→ Directions for this task
Print the data below exactly, but only the lines from the one containing "Scientist: Binder Asp24" down to the one containing "His35→Phe laid onto", inclusive.

(Extracted data entries)
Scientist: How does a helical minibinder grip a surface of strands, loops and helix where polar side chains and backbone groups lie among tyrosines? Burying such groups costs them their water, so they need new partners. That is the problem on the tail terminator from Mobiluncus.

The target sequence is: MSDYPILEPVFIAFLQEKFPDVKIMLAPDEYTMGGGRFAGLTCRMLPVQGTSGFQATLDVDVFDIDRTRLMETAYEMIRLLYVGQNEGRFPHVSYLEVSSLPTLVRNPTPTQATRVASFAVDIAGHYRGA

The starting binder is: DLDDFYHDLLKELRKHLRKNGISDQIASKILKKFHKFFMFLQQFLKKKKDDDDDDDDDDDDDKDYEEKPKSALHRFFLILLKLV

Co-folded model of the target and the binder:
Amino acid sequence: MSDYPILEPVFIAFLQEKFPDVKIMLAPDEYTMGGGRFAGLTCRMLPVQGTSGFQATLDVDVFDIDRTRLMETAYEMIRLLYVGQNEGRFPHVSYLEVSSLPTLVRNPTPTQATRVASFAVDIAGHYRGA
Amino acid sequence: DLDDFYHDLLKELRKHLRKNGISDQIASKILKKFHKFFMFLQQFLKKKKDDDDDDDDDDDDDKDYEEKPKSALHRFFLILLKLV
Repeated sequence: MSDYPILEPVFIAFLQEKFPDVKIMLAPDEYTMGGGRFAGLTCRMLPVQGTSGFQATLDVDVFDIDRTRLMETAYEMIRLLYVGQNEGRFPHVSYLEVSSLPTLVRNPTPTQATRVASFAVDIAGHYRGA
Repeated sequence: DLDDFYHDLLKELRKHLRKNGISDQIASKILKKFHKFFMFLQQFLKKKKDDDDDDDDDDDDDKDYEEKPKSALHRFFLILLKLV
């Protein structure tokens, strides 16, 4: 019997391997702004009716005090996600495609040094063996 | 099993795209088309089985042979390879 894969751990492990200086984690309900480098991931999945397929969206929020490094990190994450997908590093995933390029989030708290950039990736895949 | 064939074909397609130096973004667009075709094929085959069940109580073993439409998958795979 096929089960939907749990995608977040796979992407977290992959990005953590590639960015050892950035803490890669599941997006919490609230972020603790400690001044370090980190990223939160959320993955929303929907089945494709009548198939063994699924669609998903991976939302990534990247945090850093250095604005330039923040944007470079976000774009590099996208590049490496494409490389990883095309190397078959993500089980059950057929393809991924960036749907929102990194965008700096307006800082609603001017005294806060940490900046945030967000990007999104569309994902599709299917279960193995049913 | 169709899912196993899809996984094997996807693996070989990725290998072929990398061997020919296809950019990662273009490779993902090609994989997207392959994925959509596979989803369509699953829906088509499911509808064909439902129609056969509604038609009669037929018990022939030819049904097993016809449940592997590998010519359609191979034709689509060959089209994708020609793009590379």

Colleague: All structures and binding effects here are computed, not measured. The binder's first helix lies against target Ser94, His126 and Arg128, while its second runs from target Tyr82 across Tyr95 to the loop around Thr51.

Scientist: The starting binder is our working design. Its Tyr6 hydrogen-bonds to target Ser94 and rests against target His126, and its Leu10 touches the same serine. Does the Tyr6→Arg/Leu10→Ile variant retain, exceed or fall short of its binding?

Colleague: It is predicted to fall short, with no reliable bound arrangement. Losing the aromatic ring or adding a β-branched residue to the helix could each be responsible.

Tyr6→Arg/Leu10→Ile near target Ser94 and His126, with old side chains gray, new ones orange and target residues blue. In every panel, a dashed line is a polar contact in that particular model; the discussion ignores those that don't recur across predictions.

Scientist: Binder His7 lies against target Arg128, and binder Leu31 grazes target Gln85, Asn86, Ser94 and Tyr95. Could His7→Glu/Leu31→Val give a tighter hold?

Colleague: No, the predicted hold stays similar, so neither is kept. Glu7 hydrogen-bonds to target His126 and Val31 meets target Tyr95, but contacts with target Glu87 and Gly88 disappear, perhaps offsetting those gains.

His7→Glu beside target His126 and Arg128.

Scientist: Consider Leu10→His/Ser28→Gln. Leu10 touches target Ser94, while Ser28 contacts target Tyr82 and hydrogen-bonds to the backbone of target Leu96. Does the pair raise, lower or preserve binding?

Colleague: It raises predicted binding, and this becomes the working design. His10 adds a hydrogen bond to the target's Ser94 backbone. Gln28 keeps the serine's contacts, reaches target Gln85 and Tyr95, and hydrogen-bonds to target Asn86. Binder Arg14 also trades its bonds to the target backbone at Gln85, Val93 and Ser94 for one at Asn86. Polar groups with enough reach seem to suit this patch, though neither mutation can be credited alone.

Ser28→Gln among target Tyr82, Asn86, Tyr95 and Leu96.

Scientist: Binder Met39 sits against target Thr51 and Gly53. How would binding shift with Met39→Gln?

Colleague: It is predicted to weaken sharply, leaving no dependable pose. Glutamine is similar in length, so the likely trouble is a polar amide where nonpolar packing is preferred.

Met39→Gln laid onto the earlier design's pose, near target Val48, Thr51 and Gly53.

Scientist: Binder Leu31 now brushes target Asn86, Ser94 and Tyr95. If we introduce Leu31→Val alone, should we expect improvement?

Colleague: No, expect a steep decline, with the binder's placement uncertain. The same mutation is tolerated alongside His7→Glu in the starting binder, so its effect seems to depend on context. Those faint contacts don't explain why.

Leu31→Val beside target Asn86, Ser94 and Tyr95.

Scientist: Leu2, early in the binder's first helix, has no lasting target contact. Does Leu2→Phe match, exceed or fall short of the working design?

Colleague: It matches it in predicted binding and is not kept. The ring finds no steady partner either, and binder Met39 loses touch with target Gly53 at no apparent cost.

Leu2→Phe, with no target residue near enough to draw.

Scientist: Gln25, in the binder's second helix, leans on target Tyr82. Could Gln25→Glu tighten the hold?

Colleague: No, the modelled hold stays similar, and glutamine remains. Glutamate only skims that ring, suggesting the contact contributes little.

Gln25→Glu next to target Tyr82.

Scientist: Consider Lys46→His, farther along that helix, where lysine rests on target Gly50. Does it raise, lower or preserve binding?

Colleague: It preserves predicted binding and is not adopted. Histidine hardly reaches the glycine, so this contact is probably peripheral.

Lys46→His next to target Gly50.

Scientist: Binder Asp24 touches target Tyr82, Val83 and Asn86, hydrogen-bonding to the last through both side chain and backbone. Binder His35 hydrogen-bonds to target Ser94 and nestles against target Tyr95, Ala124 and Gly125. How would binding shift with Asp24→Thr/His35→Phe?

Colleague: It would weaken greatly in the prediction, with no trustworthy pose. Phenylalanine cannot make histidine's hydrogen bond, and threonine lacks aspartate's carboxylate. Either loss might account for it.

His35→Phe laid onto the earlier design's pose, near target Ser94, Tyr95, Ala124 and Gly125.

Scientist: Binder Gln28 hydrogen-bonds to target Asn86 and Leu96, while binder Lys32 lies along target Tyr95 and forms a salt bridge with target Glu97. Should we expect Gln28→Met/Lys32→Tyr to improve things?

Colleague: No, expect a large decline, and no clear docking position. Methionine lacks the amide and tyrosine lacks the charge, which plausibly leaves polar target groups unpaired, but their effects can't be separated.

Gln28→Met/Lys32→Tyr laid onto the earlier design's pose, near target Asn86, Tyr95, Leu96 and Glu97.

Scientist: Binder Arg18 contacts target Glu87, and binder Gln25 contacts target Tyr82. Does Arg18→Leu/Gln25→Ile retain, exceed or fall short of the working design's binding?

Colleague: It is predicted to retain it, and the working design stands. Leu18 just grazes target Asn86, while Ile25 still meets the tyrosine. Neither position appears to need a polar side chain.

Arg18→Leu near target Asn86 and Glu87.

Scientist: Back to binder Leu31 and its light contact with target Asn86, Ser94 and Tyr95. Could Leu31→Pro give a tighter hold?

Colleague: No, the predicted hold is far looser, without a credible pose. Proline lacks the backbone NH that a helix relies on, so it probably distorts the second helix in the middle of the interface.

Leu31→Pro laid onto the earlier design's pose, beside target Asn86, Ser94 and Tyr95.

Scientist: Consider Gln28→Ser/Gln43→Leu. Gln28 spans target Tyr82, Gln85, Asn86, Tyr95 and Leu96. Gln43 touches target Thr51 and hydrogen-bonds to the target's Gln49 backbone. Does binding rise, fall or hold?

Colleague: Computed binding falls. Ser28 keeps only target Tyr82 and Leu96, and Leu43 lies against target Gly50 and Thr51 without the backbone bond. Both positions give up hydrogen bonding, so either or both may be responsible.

→ Written answer
Scientist: Binder Asp24 touches target Tyr82, Val83 and Asn86, hydrogen-bonding to the last through both side chain and backbone. Binder His35 hydrogen-bonds to target Ser94 and nestles against target Tyr95, Ala124 and Gly125. How would binding shift with Asp24→Thr/His35→Phe?

Colleague: It would weaken greatly in the prediction, with no trustworthy pose. Phenylalanine cannot make histidine's hydrogen bond, and threonine lacks aspartate's carboxylate. Either loss might account for it.

His35→Phe laid onto the earlier design's pose, near target Ser94, Tyr95, Ala124 and Gly125.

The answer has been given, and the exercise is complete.